Trotz starker Offenheit für Popkultur blieben Blindspots. Jüngere VertreterInnen kritisierten zunehmend, dass man zu zögerlich dabei sei, sich der Pornographie anzunehmen. Während die älteren Semester der CS und damit die etablierten Wissenschaffenden zwar mit ihrer popkulturellen Offenheit rühmten, was beispielsweise Hip-Hop angehe, zeigten sich beim Porno starke Ressentiments. Darin sind sie ihrer intellektuellen Elterngeneration, der klassischen Soziologie, zwar ein Stückchen voraus, die sich eher für harte, zählbare Fakten sozialer Phänomene interessiert. Sie konnten erstmals auf Bedeutungskonstruktionen und Zirkulation von Jugend- oder Subkulturen zugreifen. Vor der Pornographie machten sie aber halt. Dann auf einmal doch zu Dirty.
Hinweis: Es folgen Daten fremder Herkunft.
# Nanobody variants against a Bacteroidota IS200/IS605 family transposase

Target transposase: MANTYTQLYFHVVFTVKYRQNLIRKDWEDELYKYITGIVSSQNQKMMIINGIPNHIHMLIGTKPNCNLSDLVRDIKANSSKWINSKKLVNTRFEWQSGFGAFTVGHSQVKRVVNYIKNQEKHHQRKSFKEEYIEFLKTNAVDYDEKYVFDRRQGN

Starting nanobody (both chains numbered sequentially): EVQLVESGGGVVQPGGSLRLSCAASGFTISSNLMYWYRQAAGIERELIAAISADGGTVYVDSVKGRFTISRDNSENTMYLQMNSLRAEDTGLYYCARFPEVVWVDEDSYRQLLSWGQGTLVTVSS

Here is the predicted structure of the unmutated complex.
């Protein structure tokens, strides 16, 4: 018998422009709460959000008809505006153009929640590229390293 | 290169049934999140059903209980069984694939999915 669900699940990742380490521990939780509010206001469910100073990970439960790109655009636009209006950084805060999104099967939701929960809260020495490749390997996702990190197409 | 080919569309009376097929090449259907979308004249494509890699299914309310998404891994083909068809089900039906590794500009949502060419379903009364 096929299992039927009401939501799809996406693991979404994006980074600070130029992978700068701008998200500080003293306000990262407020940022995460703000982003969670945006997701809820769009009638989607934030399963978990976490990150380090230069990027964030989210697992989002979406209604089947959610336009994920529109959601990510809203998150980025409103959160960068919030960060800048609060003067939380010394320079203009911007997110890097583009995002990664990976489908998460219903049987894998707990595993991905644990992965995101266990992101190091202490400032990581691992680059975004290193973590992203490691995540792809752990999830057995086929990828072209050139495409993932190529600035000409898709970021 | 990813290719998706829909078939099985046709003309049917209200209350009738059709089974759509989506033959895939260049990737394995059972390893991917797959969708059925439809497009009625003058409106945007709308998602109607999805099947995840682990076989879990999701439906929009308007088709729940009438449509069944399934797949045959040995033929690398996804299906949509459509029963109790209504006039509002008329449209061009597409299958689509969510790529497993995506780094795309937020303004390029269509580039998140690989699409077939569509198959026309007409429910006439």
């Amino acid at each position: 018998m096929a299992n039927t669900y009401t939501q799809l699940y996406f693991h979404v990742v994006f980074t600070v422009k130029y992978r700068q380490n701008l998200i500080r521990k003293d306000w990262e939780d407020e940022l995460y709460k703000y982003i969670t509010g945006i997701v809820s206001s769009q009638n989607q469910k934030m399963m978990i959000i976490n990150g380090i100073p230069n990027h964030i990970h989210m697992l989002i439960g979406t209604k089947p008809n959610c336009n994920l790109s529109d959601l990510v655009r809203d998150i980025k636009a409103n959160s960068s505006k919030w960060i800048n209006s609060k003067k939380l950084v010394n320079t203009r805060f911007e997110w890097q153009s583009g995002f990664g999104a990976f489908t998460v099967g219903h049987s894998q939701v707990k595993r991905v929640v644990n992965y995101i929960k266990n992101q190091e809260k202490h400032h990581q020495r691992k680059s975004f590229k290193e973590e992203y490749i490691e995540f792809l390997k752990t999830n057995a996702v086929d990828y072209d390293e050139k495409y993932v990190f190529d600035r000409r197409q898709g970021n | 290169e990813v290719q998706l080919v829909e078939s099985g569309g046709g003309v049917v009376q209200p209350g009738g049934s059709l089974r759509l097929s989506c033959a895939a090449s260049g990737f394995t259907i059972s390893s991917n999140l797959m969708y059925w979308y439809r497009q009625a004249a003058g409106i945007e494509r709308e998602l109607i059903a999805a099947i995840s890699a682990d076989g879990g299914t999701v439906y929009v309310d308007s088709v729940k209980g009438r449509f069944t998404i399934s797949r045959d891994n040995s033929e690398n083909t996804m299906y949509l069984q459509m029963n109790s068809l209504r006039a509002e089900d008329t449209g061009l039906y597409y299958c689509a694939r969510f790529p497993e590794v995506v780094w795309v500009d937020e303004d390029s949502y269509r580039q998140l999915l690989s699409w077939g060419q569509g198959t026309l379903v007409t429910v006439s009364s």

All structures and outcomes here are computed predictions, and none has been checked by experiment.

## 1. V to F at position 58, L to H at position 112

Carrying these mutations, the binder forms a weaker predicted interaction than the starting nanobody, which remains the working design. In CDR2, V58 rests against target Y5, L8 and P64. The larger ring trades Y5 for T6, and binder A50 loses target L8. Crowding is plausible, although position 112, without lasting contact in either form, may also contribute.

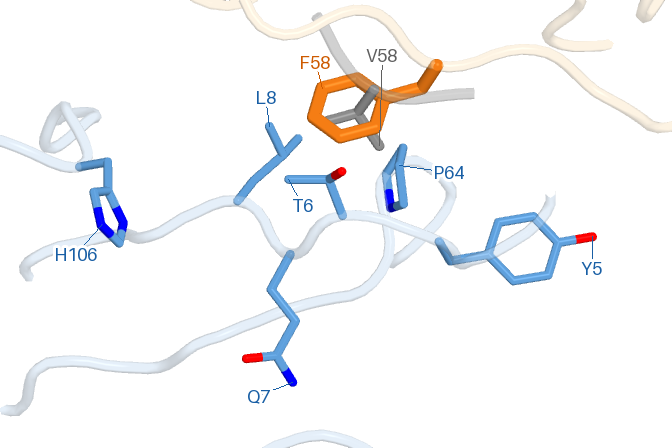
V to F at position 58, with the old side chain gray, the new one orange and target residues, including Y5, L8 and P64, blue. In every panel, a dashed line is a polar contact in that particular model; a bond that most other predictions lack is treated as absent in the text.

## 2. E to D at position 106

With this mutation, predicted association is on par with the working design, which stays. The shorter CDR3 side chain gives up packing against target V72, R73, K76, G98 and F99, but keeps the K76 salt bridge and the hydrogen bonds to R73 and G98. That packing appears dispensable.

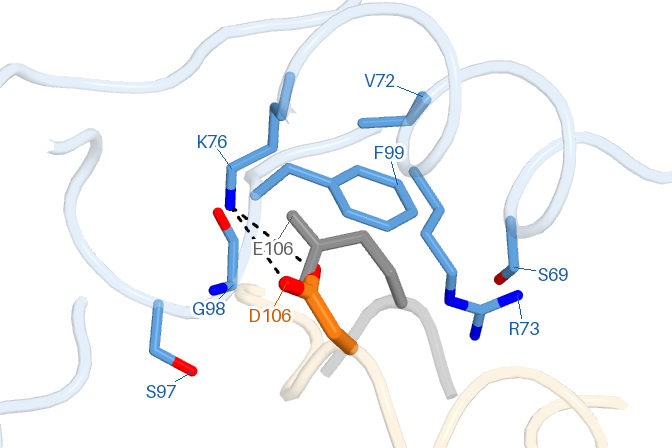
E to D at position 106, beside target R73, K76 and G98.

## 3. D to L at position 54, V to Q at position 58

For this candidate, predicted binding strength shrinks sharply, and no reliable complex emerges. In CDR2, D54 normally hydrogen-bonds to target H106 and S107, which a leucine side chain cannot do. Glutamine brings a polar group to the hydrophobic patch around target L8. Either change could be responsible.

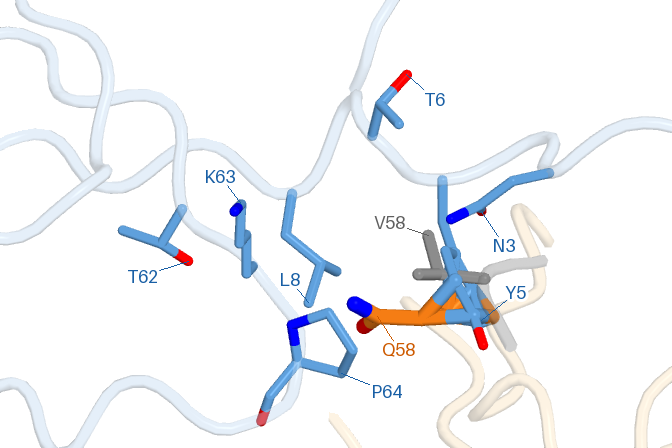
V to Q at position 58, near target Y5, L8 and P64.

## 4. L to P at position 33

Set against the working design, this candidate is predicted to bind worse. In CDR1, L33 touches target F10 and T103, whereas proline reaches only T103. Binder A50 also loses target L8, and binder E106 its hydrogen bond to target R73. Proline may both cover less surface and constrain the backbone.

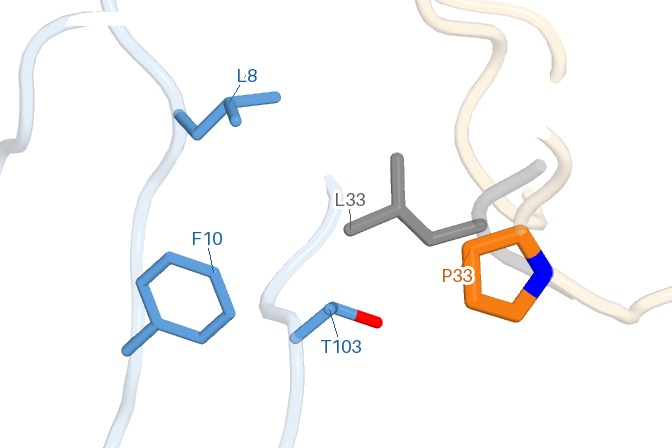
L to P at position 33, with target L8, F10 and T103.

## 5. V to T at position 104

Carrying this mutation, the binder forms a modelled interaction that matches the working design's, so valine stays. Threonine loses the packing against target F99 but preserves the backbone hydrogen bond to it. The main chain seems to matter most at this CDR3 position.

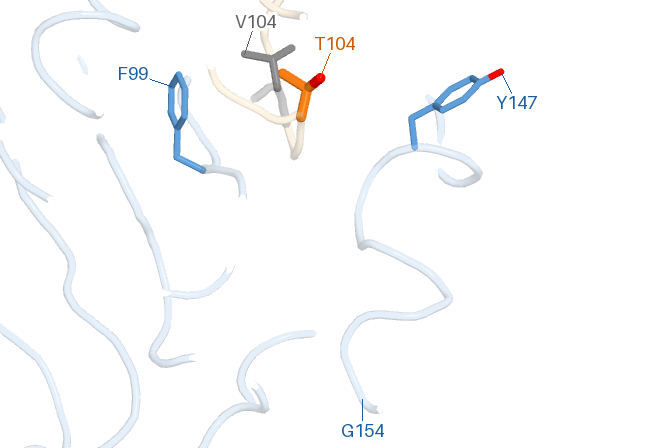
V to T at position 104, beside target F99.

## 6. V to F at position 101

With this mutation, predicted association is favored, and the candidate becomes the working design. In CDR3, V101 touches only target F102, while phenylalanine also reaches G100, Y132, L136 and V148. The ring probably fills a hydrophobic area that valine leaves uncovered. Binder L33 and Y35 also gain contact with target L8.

Ich selbst wurde dafür angefeindet. In meiner frühen Tätigkeit meinte ein etablierter Prof, einer der bekanntesten Namen der CS im deutschsprachigen Raum, ich würde doch nur Marketingtricks einer millionenschweren Industrie auf den Leim gehen. Heute hat sich das Forschungsgebiet weitgehend etabliert, beim Filmforum Udine/Gorizia gibt es eine eigene Porn Studies Sektion auf der jährlichen Konferenz .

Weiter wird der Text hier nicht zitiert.